Гуревич весело рассмеялся. Он сильно изменился. Растолстел, куда-то подевался вечный страх в глазах и сутулые плечи. От него било оптимизмом и бесшабашной удалью. Гуревич верил, что справится с любой проблемой. И ему уже казалось, что он всегда таким был, только раньше скромничал по молодости.
— Вот так и родилась идея. Зачем делать универсального бота? Надо сделать универсальный рой! Смешанный рой, понимаешь? Боты разных серий, разных специальностей. Мы взяли за основу «пятерку» и «трешку». «Трешка» легкая, и мы еще облегчили ее. Ей не нужно самой много двигаться — ее до места работы несли вертолетики. Они сильные, они и пять малявок унесут. «Трешка», как и была, диагност. А у «пятерки» Дед предложил сделать разделение функций. И вот, ты понимаешь, мы набросали модель роя, все, можно подавать заявку на новый проект — и тут Мишка наносит последний удар. То самое, на что намекал, гаденыш. Деду звонят из Москвы и предлагают по-хорошему убраться на пенсию. До сих пор думаю, тот чертов тромб оторвался не случайно. Стресс. Понимаешь, у него вторую мечту из рук вырывали. На этот раз — осуществимую…

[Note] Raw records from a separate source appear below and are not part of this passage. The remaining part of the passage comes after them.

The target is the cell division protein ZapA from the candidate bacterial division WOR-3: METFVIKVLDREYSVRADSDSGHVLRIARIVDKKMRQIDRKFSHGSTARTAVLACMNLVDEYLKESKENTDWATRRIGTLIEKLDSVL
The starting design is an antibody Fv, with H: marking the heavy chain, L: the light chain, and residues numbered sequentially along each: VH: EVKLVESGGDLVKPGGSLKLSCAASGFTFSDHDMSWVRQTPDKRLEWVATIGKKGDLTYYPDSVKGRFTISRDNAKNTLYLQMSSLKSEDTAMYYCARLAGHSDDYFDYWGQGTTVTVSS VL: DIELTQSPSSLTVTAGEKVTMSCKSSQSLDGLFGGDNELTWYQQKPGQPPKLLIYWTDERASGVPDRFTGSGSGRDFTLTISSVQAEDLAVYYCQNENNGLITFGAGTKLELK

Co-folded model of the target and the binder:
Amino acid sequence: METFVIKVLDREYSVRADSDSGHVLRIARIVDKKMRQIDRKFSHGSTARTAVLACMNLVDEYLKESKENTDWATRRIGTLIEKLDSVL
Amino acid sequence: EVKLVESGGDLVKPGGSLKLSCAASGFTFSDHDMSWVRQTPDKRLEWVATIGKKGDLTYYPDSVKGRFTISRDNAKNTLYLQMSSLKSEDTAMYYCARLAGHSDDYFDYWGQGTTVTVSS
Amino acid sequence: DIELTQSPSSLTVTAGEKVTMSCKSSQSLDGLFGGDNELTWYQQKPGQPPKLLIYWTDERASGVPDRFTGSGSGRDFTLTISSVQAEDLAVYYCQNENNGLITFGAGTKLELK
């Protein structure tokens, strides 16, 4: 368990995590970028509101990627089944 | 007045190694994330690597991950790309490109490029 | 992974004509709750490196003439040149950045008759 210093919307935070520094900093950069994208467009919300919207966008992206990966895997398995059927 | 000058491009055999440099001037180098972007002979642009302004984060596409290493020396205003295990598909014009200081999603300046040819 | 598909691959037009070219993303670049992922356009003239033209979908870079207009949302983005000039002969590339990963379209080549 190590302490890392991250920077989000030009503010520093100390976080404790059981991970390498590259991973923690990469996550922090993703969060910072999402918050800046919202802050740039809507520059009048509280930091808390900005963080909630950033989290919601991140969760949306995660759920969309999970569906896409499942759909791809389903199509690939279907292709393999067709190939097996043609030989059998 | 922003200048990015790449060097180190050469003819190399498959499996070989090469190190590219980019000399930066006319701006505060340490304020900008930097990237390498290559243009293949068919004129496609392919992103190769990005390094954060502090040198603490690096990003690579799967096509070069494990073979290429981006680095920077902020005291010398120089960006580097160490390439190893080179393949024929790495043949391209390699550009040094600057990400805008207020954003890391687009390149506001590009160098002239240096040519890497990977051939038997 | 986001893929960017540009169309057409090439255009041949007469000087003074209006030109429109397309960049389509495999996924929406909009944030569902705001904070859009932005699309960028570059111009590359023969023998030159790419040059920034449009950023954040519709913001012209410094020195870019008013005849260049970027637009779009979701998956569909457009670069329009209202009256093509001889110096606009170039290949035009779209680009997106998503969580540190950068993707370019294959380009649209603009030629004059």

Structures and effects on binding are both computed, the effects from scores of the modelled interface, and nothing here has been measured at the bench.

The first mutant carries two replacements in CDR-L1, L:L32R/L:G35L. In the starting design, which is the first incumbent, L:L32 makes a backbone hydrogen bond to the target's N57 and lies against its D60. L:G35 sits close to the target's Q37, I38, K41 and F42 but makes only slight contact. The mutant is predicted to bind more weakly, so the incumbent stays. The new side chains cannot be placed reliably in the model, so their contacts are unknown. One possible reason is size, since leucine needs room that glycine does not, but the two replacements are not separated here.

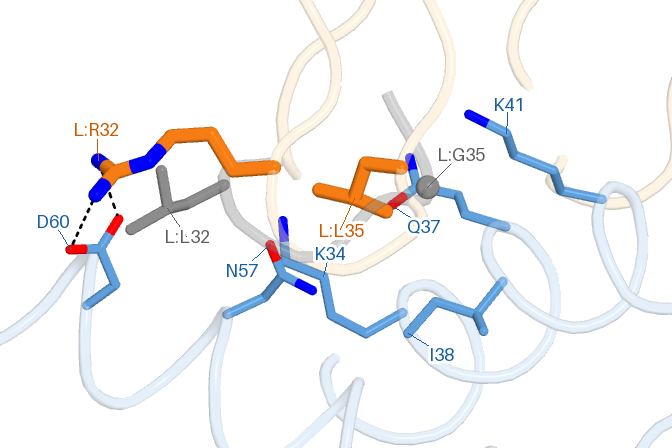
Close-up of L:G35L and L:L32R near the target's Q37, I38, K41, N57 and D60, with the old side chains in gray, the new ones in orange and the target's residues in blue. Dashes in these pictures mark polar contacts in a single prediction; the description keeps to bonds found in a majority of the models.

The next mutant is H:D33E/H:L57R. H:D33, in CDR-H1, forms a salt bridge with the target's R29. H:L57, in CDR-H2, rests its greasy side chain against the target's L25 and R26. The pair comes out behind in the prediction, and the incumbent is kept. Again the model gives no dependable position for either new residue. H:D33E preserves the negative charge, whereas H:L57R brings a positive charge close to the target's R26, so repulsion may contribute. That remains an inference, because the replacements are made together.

Виктор знал, что стресс ни при чем. Случайность. Нелепое совпадение. Дед не отдал бы мечту Мишке, пусть тот был бы хоть тридцать раз директор. И более того: проживи Дед до сегодняшнего дня, Мишка не смог бы развить бурную деятельность по оболваниванию всей страны.
Впрочем, как утверждал Гуревич, отнюдь не всей.

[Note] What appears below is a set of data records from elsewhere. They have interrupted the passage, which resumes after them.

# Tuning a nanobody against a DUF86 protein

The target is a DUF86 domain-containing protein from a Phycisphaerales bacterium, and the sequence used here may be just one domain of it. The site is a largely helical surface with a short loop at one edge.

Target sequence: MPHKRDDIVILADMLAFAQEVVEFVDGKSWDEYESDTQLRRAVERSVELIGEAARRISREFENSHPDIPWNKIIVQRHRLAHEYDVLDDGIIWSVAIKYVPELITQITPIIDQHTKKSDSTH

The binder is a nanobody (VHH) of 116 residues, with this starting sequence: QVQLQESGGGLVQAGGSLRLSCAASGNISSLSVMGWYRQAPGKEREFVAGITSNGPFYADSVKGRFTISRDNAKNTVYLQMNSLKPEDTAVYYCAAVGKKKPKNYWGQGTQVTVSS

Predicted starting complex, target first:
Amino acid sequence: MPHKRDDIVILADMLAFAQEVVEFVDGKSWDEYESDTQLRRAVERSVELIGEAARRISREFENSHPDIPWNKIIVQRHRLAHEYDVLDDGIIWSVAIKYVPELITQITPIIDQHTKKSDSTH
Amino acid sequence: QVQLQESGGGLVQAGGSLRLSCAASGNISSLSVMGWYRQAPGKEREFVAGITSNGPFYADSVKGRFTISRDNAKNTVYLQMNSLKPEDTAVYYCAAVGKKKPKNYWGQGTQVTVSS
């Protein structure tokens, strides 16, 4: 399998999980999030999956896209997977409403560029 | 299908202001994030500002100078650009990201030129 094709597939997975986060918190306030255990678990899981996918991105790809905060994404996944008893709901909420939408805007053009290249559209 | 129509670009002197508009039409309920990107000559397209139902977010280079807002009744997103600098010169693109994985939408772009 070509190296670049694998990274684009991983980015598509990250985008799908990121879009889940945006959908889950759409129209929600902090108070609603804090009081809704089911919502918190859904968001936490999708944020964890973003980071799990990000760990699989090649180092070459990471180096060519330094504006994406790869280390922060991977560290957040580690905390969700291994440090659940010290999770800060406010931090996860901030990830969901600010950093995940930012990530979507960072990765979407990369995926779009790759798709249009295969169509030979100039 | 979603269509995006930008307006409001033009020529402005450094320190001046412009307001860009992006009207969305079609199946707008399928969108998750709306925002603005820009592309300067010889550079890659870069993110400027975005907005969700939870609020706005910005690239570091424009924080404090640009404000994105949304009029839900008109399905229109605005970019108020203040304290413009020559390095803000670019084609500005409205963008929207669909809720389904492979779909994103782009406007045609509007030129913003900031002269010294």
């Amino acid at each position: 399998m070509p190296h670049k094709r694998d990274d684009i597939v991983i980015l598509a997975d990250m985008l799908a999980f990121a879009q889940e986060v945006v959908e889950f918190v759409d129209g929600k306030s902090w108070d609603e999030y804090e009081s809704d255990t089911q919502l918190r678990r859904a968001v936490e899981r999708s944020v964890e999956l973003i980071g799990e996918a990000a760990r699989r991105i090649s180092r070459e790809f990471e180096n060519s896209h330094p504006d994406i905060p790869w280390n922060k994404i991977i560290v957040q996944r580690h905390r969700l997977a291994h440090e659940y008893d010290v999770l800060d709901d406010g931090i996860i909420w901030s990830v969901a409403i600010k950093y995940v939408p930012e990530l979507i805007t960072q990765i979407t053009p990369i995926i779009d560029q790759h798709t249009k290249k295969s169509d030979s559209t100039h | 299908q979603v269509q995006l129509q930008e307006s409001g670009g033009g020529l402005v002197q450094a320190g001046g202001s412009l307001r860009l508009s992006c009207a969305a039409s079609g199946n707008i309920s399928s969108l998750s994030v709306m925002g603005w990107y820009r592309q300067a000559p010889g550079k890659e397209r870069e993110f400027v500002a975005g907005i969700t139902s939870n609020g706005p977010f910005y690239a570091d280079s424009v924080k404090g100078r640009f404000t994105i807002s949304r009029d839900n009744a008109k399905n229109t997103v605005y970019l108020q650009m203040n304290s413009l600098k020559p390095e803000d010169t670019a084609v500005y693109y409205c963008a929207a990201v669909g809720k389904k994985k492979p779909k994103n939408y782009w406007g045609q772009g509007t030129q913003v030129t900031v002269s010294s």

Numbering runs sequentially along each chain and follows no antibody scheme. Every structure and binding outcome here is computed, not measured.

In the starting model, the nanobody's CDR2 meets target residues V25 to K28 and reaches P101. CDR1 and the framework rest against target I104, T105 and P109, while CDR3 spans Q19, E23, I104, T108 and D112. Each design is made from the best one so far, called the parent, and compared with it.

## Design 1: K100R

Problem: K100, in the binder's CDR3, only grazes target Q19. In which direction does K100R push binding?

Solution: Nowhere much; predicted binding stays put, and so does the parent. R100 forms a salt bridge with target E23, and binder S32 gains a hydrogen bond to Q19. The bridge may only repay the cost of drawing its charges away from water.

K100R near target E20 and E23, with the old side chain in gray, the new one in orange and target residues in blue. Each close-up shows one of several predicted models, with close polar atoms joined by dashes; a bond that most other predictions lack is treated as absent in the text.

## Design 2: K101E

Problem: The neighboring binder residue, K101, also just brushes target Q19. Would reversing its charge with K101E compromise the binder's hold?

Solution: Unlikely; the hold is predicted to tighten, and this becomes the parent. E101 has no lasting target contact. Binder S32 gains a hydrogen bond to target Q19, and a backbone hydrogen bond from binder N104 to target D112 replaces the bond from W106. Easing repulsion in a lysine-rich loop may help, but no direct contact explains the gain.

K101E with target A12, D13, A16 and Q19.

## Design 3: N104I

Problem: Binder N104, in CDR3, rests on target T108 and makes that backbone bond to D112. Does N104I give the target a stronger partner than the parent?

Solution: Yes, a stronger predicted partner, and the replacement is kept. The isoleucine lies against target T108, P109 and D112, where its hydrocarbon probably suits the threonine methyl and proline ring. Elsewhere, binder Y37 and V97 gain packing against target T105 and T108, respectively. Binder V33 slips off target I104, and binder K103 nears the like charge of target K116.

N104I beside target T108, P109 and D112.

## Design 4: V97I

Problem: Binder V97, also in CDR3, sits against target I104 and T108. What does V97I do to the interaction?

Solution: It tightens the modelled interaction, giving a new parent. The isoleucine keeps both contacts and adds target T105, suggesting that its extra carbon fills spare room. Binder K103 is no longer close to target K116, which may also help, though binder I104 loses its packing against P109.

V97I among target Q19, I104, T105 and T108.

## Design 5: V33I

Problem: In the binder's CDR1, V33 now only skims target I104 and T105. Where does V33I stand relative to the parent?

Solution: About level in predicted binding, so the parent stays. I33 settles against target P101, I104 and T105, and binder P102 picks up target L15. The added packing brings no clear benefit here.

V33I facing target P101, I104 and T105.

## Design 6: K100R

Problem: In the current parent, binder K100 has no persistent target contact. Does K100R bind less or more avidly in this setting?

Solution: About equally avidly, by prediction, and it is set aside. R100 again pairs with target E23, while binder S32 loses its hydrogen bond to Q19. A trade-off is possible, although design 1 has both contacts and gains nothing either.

— Я всегда хотел поставить Деду памятник, — сказал Гуревич. — Настоящий. И я сделал это. Знаешь, Вить, у нас, у всей команды, за восемь лет не выскочило ни одной по-настоящему новой идеи. Все идеи — Дедовы. И это здорово. В списке разработчиков он на первой строке. Мы даже черную рамку никогда не ставили. Он с нами. Он живой. Ох, Витя, сколько же было проблем! Но я вспоминал его слова: Гоша, надо мыслить системно. Это моя мантра была. У нас рой — три версии «трешки» и шесть версий «пятерки». У «трешки» и «пятерки» принципиально разные решения в прошивке. И надо было заставить их взаимодействовать. Надо было втолковать «пятерке», зачем необходимо разделение труда! Надо было… Ох! — Гуревич махнул рукой. — И наконец, два с половиной года назад я получил опытную партию. Испытания. Синтетика, мыши, обезьяны. Превосходно. Потом два года на добровольцах. Хотя откуда у меня добровольцы?! Никто их особо не спрашивал, как ты догадываешься. Но моя совесть чиста. Пусть они и зэки, ни один не погиб. Здоровее только стали. Когда я умру, то на небесах буду спокойно смотреть Деду в глаза.